## Data records
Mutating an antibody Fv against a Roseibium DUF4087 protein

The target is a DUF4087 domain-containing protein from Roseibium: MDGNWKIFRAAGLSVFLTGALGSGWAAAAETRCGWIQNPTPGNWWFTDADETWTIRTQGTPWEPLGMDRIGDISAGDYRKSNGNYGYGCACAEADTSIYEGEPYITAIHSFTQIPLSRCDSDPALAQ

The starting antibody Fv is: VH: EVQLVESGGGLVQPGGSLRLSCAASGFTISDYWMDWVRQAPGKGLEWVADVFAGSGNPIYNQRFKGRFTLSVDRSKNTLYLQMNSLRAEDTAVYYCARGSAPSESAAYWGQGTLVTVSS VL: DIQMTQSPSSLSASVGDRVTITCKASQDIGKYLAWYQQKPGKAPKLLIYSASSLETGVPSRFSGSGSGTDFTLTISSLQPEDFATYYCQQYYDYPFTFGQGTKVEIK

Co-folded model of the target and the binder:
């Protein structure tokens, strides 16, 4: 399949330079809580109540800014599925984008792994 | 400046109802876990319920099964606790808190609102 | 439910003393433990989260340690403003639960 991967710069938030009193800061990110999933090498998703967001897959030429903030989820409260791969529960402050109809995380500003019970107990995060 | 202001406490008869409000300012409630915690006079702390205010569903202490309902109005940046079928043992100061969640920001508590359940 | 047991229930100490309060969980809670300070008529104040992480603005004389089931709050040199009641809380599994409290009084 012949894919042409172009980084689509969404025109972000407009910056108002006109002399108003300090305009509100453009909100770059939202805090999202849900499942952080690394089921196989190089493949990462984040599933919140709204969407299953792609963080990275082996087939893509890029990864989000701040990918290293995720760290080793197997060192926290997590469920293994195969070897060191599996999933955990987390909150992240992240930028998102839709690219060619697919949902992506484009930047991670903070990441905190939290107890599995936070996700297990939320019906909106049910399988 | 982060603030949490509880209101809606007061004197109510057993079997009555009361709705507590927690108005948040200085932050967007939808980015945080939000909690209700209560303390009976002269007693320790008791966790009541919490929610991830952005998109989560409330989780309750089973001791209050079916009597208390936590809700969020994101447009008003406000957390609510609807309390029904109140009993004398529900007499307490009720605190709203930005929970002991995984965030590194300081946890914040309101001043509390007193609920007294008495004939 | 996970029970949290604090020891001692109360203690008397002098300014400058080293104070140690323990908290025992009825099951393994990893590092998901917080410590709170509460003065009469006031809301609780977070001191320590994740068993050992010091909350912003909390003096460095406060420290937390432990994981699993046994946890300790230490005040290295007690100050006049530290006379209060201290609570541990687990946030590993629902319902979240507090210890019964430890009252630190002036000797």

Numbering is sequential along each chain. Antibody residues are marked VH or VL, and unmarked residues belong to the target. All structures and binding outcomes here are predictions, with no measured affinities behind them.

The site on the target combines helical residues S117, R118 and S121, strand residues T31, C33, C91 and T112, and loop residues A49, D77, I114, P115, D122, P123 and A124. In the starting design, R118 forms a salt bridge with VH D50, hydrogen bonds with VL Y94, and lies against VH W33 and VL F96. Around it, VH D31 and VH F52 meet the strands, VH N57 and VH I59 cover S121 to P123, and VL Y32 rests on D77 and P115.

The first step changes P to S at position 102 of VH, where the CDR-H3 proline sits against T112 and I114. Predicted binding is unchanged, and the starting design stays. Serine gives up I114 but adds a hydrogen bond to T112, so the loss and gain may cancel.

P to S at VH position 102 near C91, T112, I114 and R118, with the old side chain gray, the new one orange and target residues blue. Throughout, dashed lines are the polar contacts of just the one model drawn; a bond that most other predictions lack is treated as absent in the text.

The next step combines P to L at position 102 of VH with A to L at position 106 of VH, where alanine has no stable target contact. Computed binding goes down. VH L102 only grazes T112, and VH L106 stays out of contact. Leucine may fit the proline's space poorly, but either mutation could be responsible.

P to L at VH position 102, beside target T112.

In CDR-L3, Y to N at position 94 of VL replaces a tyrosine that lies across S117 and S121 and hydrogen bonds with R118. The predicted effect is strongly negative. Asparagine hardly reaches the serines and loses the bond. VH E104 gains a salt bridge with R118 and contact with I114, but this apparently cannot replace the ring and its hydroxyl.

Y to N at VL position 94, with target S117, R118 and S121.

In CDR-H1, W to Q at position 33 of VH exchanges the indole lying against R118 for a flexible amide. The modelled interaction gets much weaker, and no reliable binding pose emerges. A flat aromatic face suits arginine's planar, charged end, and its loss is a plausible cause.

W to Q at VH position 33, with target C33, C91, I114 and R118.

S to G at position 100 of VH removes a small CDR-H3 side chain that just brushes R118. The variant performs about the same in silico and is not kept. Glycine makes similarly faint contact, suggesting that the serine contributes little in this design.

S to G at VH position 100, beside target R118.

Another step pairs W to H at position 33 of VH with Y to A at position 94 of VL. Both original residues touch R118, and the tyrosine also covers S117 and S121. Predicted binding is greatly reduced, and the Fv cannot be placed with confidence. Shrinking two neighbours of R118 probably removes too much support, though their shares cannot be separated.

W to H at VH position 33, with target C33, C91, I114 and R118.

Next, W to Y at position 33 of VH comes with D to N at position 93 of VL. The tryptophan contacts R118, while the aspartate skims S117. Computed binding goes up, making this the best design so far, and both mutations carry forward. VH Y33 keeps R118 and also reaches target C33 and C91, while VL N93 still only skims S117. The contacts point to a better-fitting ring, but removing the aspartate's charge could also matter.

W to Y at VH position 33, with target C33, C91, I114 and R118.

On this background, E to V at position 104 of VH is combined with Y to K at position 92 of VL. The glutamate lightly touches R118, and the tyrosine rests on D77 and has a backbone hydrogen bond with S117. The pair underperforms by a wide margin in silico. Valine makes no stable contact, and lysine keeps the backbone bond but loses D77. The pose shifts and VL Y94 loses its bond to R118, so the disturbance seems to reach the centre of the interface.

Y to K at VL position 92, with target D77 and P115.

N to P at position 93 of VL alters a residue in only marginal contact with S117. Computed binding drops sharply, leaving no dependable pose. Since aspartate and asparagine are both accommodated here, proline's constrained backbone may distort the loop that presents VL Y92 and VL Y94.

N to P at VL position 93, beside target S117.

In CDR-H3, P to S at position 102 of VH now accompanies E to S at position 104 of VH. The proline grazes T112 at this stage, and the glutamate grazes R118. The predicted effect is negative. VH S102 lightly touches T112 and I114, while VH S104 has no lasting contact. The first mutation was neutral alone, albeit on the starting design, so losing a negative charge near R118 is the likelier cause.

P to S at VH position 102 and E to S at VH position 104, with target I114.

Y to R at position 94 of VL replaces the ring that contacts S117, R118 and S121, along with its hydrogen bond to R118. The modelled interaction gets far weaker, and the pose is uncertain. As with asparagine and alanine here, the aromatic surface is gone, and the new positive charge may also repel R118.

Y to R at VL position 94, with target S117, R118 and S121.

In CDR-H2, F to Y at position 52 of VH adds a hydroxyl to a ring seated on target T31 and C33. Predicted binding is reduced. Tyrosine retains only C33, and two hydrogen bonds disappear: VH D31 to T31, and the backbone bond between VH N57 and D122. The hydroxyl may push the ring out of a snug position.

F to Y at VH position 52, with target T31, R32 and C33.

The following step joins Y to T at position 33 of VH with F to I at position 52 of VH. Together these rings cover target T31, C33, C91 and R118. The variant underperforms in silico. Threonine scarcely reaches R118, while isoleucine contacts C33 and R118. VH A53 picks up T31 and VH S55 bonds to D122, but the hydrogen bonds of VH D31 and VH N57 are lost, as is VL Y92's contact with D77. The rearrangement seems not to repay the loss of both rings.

* * *

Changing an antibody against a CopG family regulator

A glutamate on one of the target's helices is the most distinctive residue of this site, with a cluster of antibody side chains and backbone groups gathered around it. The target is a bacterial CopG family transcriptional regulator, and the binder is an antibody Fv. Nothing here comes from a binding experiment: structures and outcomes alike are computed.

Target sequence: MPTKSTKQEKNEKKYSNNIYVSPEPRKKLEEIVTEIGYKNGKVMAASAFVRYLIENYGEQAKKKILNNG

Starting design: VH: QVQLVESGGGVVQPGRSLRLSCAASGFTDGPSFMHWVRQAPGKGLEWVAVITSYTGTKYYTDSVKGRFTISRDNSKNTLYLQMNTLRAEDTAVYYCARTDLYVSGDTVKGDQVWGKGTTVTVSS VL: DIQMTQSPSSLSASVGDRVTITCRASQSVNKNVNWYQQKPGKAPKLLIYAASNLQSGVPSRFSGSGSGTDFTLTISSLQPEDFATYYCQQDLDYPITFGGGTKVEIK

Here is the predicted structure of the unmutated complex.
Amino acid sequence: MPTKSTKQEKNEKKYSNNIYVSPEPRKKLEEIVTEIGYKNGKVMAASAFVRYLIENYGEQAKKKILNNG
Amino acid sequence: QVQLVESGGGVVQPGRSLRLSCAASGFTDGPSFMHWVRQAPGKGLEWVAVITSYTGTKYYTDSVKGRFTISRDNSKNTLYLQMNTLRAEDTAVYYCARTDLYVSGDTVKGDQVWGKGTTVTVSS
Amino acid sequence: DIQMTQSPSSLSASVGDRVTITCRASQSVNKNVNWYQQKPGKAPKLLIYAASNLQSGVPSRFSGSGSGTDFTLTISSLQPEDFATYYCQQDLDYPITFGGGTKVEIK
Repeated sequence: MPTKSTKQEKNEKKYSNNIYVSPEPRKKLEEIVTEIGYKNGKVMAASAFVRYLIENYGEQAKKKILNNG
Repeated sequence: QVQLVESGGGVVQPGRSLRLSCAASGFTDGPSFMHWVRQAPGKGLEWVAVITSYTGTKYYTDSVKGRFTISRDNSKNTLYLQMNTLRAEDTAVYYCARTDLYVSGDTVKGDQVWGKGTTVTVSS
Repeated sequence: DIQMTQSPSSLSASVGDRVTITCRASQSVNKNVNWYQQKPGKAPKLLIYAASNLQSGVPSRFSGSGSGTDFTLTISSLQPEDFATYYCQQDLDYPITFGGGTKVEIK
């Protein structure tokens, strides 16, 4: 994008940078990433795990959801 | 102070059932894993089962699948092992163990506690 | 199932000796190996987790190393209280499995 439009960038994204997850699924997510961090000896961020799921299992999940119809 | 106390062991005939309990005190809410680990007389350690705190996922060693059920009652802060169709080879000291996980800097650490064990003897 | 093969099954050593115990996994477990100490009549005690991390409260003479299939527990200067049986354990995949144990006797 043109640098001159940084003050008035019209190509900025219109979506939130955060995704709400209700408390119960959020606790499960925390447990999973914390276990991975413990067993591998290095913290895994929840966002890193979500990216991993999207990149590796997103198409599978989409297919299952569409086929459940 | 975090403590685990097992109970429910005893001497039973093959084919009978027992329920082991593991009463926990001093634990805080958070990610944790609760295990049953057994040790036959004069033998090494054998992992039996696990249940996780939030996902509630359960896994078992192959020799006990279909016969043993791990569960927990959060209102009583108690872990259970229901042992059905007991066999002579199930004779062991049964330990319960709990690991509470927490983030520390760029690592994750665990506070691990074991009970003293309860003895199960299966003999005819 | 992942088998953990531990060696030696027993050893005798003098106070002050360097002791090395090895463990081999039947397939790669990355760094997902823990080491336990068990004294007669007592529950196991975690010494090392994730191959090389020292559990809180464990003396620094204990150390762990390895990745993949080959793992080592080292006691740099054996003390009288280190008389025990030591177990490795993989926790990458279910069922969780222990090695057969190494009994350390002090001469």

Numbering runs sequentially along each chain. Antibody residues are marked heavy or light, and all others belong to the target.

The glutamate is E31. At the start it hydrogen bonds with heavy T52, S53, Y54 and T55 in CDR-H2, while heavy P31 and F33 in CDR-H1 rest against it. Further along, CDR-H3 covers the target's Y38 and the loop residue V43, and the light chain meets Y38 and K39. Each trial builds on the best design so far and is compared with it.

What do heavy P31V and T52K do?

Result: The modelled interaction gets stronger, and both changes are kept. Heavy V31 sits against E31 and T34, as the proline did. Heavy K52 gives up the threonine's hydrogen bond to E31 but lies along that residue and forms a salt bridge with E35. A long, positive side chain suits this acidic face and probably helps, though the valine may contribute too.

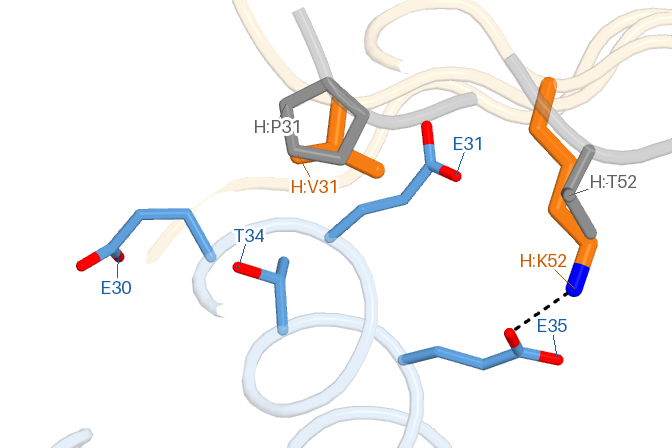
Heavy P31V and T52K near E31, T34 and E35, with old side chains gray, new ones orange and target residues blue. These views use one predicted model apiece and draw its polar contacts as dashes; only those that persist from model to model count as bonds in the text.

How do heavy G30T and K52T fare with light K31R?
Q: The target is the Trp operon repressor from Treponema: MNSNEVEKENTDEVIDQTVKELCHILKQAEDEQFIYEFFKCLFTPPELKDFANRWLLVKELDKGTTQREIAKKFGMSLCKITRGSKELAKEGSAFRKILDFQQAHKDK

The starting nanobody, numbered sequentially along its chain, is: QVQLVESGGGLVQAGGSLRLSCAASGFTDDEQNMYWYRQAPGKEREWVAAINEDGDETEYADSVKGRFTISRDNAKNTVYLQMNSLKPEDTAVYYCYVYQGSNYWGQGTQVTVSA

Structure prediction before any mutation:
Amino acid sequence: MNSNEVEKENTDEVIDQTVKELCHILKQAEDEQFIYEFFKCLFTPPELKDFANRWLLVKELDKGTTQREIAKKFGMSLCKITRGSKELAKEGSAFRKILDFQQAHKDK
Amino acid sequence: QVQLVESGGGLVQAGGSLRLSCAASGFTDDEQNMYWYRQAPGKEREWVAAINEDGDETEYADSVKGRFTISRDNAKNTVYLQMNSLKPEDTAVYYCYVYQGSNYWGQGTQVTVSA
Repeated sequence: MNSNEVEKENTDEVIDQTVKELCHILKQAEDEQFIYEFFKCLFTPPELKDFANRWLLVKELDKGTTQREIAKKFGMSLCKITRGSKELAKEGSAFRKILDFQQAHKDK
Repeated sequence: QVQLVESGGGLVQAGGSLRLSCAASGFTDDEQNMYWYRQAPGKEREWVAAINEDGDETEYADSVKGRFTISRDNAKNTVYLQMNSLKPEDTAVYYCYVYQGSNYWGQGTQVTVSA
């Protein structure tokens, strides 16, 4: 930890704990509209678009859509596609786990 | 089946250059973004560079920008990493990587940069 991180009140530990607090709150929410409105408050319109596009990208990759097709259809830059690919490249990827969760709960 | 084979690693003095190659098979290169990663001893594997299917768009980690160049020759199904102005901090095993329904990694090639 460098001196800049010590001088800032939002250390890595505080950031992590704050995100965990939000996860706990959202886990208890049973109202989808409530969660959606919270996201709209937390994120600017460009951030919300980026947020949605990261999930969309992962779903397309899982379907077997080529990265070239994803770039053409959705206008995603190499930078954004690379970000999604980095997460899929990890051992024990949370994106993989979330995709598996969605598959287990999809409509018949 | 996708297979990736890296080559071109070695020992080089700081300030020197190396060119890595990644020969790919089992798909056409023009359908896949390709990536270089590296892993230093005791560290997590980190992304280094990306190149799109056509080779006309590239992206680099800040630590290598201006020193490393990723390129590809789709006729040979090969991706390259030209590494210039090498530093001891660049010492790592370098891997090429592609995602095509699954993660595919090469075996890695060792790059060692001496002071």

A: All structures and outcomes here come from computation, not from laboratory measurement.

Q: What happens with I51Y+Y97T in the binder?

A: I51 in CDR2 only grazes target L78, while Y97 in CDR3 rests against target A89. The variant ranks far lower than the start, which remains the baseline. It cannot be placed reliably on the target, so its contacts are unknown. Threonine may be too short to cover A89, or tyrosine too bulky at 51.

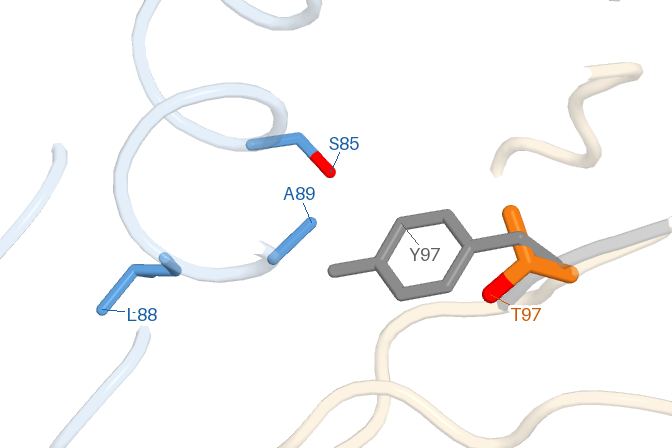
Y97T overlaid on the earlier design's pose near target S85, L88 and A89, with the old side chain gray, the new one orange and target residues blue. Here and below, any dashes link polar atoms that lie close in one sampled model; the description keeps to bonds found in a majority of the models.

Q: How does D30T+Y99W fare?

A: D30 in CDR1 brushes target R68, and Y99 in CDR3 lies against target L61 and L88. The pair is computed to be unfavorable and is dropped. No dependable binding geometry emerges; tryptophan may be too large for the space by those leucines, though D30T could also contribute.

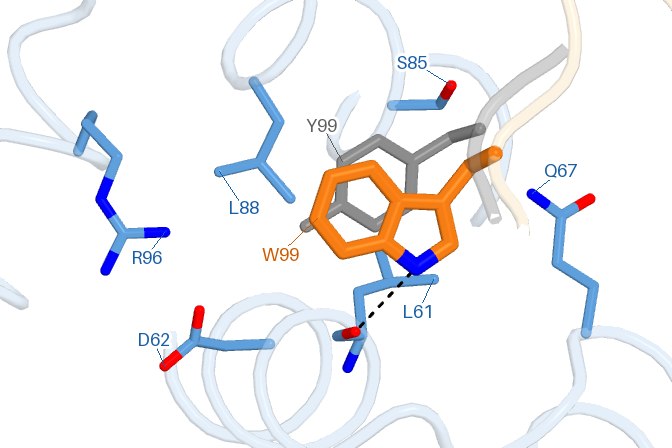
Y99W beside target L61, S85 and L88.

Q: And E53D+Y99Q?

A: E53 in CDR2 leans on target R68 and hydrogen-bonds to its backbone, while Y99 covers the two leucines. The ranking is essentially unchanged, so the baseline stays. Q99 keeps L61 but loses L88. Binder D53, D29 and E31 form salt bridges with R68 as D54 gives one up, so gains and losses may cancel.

## About this exercise
For the material above, the answer must be only the number of lines holding the word "weaker".

## Answer box
2